Présidentielle en Colombie : la conservatrice Paloma Valencia s’impose comme principale rivale du candidat du pouvoir
La course à l’élection présidentielle en Colombie connaît un net resserrement, marqué par la progression de la sénatrice conservatrice Paloma Valencia, désormais solidement installée à la deuxième place des intentions de vote, selon un récent sondage du Centre national de conseil (CNC).
Cette évolution traduit un réalignement du camp conservateur, après plusieurs mois durant lesquels Abelardo de la Espriella occupait la deuxième position. Le repositionnement de Paloma Valencia intervient notamment après sa large victoire aux primaires conservatrices du 8 mars, où elle a obtenu 55 % des suffrages.
L’alliance avec Juan Daniel Oviedo, économiste au profil plus centriste, semble également avoir contribué à élargir sa base électorale, renforçant la crédibilité de son ticket dans une configuration de second tour.
A l’approche du premier tour, prévu le 31 mai, les dynamiques électorales laissent entrevoir un possible affrontement serré. En cas de second tour en juin, le sondage indique que Paloma Valencia devancerait légèrement Ivan Cepeda de 0,4 point, un écart toutefois compris dans la marge d’erreur de ±3 points.
Ce resserrement des intentions de vote suggère une montée en puissance de l’opposition face au candidat du pouvoir, dans un contexte de polarisation accrue du paysage politique colombien.

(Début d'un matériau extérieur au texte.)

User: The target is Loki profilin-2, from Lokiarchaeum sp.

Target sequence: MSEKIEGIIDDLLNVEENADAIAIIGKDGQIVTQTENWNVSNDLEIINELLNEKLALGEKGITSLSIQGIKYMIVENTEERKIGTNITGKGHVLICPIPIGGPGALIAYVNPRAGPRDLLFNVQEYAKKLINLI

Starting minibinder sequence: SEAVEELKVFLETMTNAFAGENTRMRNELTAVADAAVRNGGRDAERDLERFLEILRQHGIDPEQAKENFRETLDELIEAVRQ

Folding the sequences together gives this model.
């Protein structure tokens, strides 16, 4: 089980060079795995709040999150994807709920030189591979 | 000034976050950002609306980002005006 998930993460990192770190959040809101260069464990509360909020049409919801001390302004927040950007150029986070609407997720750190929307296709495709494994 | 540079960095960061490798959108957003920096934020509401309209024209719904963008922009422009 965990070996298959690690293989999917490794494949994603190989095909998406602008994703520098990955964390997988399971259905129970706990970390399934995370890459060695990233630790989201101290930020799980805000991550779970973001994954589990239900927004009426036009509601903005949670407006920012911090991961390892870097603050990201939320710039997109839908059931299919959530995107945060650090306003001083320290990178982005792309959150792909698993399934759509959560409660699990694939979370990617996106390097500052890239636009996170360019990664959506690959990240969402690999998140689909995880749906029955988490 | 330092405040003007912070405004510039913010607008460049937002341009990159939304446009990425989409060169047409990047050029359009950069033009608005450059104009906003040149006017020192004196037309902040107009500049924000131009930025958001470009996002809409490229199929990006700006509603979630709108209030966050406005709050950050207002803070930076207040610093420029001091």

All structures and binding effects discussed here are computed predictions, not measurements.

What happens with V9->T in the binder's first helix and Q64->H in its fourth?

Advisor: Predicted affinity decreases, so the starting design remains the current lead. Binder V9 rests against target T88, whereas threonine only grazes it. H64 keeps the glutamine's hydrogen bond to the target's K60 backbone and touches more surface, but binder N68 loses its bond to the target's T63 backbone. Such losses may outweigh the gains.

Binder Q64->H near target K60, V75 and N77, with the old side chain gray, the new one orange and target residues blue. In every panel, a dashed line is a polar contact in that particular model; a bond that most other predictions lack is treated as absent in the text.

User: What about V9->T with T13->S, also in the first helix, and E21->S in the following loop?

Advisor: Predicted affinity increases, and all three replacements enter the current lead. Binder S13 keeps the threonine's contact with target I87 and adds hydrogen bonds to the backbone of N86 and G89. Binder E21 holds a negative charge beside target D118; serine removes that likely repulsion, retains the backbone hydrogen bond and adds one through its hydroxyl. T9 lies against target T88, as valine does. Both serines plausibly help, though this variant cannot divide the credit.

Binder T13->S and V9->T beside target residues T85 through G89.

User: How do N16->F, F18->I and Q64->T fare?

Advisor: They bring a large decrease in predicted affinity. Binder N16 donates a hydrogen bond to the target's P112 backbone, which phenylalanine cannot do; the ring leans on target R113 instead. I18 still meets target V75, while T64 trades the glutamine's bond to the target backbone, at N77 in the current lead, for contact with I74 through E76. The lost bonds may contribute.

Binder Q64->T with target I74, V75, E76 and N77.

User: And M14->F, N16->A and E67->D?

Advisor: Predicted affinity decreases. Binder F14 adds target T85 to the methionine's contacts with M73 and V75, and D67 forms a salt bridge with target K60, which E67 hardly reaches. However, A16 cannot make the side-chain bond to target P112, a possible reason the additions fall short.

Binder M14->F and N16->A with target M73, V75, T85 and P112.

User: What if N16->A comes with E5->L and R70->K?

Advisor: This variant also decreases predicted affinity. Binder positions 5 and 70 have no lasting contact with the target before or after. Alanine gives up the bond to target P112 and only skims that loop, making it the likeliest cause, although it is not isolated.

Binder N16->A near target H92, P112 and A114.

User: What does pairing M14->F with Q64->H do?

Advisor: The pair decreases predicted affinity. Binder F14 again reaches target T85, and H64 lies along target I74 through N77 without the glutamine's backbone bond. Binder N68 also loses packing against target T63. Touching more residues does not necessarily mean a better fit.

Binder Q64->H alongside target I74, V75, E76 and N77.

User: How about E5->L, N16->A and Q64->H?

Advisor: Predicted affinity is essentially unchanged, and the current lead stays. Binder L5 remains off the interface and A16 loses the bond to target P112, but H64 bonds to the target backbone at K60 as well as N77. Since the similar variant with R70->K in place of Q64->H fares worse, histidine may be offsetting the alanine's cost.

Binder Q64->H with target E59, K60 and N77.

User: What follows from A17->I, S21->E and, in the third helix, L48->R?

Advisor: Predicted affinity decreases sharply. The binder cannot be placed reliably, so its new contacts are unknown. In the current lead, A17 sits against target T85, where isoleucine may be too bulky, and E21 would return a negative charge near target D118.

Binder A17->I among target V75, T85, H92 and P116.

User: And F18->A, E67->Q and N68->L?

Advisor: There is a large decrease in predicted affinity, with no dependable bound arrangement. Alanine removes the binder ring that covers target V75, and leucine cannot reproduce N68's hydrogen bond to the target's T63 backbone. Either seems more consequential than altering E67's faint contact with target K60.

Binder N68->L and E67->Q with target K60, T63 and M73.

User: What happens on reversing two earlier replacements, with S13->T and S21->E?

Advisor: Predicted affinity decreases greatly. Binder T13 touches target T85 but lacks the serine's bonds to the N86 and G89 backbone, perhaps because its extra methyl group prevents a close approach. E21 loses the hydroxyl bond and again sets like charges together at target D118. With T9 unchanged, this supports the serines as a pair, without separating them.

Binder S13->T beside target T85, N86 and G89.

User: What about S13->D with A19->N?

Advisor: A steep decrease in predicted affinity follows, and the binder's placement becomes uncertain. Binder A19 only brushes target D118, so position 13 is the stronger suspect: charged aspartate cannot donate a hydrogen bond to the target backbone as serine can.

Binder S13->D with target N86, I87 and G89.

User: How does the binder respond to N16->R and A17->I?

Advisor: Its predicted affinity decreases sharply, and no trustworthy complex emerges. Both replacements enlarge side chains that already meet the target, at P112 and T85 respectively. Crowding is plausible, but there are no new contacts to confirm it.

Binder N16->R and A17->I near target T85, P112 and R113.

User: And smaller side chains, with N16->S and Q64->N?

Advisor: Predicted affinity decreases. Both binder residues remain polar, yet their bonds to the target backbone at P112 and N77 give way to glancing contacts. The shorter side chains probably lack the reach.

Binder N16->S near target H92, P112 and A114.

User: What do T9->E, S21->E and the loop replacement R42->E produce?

La campagne de Paloma Valencia s’articule autour d’un programme axé sur le renforcement du secteur extractif et une ligne sécuritaire dure. La candidate défend des investissements massifs dans le pétrole, le gaz et les ressources minières comme levier principal de lutte contre la pauvreté. Son colistier Juan Daniel Oviedo soutient également l’exploitation de nouvelles ressources, notamment via la fracturation hydraulique et le développement de l’industrie du cuivre.

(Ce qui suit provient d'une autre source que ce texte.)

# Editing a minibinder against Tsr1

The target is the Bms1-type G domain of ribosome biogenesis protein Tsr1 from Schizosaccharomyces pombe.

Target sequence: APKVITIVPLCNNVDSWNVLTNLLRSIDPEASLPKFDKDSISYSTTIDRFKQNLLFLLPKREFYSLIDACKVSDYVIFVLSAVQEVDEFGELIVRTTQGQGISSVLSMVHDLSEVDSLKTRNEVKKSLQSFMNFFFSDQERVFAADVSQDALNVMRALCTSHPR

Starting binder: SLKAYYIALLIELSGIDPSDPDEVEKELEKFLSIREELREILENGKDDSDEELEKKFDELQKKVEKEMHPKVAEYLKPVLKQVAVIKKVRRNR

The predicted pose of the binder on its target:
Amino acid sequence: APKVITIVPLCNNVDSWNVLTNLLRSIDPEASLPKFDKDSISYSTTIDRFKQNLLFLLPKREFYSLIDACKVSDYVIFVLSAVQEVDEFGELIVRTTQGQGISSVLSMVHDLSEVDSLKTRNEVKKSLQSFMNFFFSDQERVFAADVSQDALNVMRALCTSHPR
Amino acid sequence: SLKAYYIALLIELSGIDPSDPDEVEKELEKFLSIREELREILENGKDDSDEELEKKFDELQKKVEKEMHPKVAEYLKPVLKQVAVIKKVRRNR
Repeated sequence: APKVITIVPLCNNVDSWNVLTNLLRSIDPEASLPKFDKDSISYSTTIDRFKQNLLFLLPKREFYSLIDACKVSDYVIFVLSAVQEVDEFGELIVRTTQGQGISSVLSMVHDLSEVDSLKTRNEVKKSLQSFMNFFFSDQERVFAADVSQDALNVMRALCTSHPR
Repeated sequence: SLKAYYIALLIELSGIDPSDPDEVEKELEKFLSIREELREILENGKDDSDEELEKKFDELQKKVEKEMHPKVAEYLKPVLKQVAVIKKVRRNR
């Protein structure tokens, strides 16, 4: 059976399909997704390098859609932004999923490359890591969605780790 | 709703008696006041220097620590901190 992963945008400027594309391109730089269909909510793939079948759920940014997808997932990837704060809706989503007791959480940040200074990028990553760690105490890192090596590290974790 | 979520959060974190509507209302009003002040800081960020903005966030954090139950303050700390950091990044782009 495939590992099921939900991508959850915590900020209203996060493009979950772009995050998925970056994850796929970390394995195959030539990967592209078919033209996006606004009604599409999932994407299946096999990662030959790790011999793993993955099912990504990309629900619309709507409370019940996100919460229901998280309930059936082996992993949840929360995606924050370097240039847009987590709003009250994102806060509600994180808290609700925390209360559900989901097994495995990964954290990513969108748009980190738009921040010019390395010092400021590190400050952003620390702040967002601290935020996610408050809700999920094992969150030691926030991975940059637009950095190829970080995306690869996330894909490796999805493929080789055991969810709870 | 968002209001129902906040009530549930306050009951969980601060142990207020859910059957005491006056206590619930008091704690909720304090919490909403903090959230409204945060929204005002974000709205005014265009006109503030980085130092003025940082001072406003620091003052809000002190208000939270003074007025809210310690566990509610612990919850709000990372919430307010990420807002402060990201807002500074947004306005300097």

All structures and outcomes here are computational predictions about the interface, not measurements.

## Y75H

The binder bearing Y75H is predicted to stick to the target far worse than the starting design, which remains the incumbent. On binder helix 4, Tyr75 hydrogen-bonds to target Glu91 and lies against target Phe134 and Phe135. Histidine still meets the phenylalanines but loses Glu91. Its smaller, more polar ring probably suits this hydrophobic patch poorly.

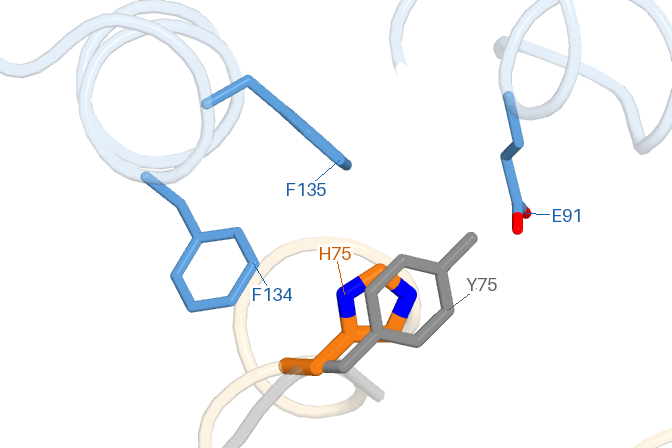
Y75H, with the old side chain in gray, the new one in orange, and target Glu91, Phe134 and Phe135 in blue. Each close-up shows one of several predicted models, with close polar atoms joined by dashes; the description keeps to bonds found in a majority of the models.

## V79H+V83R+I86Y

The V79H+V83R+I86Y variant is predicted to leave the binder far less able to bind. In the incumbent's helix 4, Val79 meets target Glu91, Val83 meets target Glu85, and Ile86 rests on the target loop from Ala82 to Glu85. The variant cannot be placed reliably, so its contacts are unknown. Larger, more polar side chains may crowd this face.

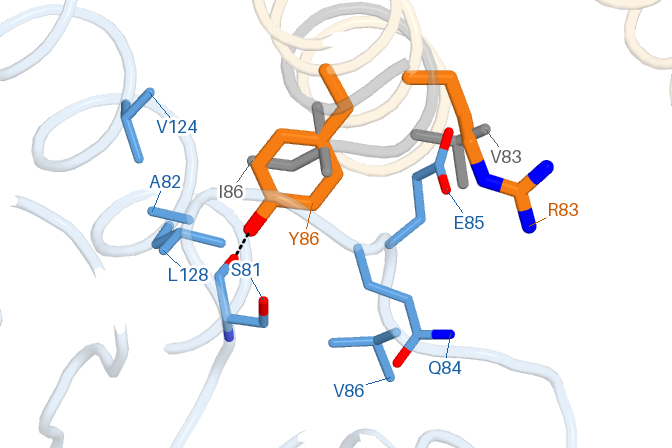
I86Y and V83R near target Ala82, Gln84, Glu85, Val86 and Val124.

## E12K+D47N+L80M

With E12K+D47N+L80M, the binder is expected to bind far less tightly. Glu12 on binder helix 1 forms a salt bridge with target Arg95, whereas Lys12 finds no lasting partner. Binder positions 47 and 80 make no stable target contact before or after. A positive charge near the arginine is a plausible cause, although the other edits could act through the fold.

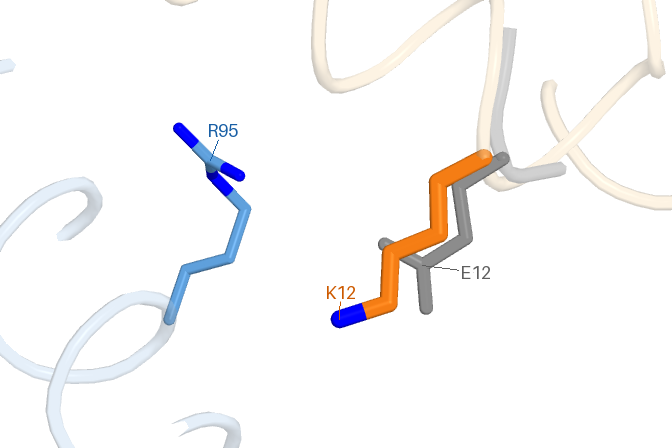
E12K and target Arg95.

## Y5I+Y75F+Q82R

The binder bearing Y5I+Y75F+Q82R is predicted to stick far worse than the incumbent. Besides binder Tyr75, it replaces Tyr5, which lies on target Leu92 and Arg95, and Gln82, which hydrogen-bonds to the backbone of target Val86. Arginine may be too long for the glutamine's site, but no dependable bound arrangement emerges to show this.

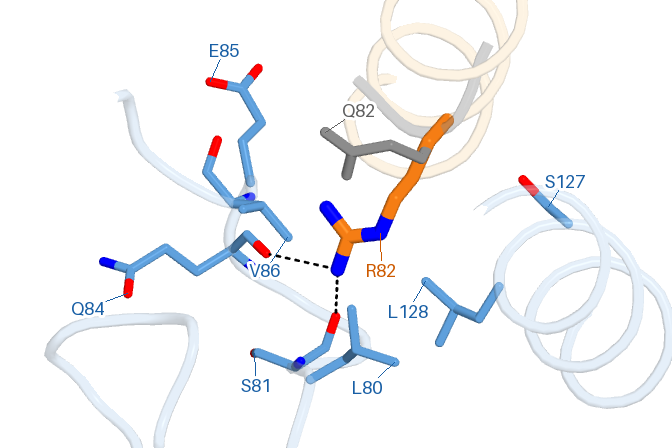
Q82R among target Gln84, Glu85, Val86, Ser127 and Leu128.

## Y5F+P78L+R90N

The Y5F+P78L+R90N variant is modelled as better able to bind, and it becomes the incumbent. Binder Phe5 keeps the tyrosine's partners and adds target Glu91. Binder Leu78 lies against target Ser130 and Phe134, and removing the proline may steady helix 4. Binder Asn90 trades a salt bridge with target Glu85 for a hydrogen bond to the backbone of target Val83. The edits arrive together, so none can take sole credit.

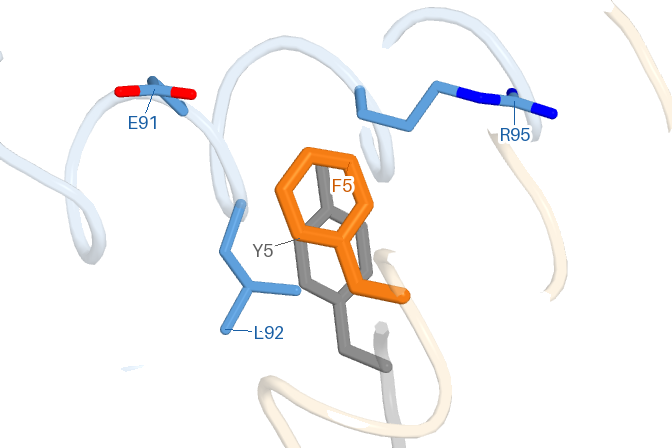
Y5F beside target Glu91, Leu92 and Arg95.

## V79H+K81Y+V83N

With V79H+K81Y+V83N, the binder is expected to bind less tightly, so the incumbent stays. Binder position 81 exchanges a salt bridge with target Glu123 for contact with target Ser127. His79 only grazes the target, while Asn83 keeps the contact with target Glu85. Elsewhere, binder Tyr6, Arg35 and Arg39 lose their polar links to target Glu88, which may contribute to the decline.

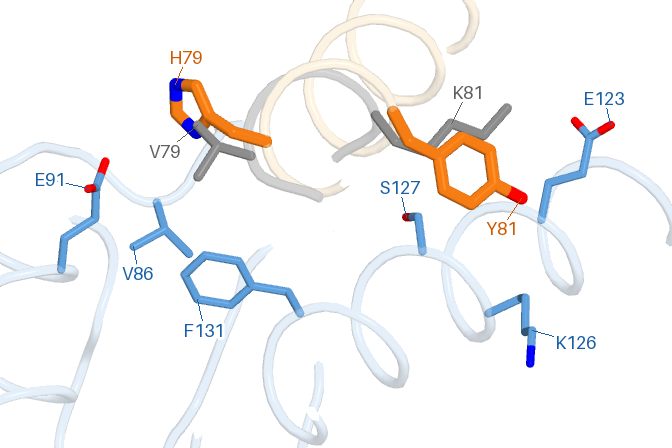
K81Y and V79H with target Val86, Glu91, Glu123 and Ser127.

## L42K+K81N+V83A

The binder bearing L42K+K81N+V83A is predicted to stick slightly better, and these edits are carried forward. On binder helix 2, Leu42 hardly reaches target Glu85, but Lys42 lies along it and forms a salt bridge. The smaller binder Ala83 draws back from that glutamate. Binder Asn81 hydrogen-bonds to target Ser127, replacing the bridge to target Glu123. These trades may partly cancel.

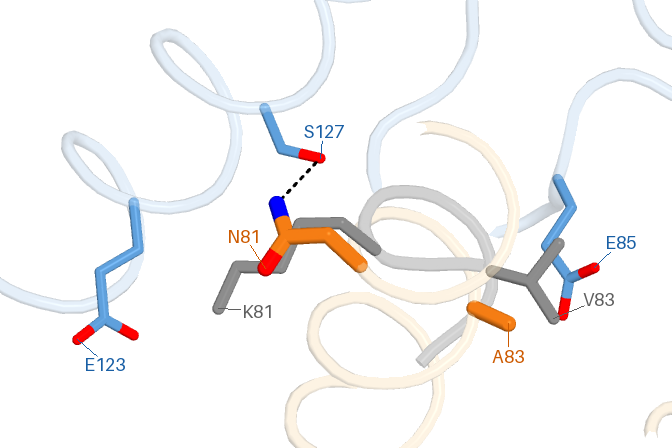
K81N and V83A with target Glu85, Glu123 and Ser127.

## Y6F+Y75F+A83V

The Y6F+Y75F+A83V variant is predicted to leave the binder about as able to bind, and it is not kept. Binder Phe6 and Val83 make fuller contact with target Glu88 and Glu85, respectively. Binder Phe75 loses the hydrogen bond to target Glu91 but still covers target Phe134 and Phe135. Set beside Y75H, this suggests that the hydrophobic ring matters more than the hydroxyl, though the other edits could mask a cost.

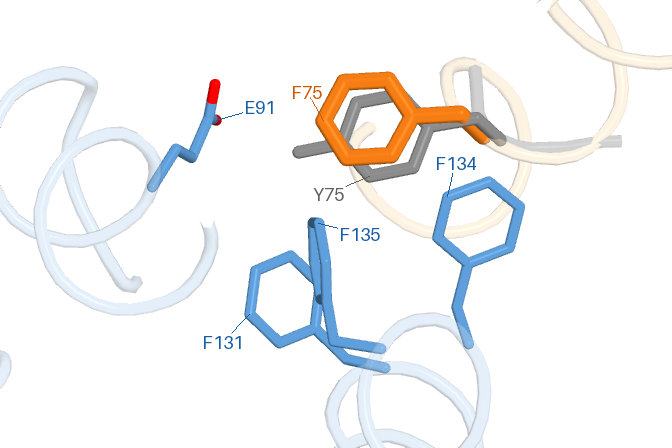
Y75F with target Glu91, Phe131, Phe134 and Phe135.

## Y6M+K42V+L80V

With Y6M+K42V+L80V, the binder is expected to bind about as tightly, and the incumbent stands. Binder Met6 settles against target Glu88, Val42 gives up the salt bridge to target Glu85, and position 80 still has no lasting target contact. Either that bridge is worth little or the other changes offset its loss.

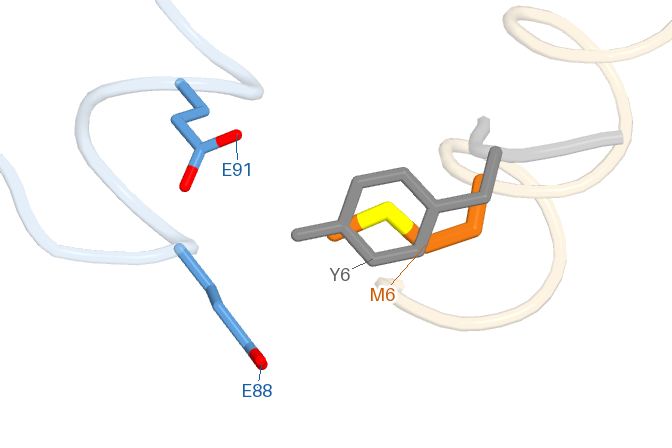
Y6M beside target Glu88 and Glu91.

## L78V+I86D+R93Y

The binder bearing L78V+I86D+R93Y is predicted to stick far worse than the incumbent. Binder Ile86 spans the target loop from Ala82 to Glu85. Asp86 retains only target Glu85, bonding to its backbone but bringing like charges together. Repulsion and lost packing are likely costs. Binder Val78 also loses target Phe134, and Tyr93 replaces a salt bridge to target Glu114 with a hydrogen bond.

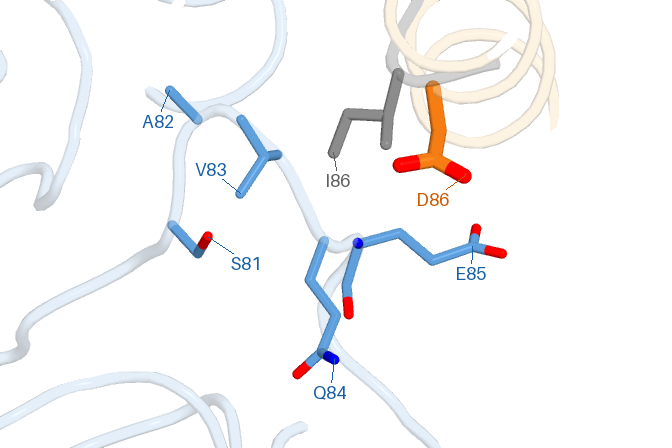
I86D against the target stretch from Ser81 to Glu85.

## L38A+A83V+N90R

Sur le plan sécuritaire, le ticket conservateur propose de mettre un terme aux négociations de paix avec les groupes liés au narcotrafic, au profit d’une stratégie militaire renforcée, tout en consolidant les partenariats de défense avec les États-Unis.
Abelardo de la Espriella a d’ores et déjà indiqué qu’il apporterait son soutien à Paloma Valencia en cas de second tour, ce qui pourrait contribuer à consolider l’électorat de droite autour de sa candidature.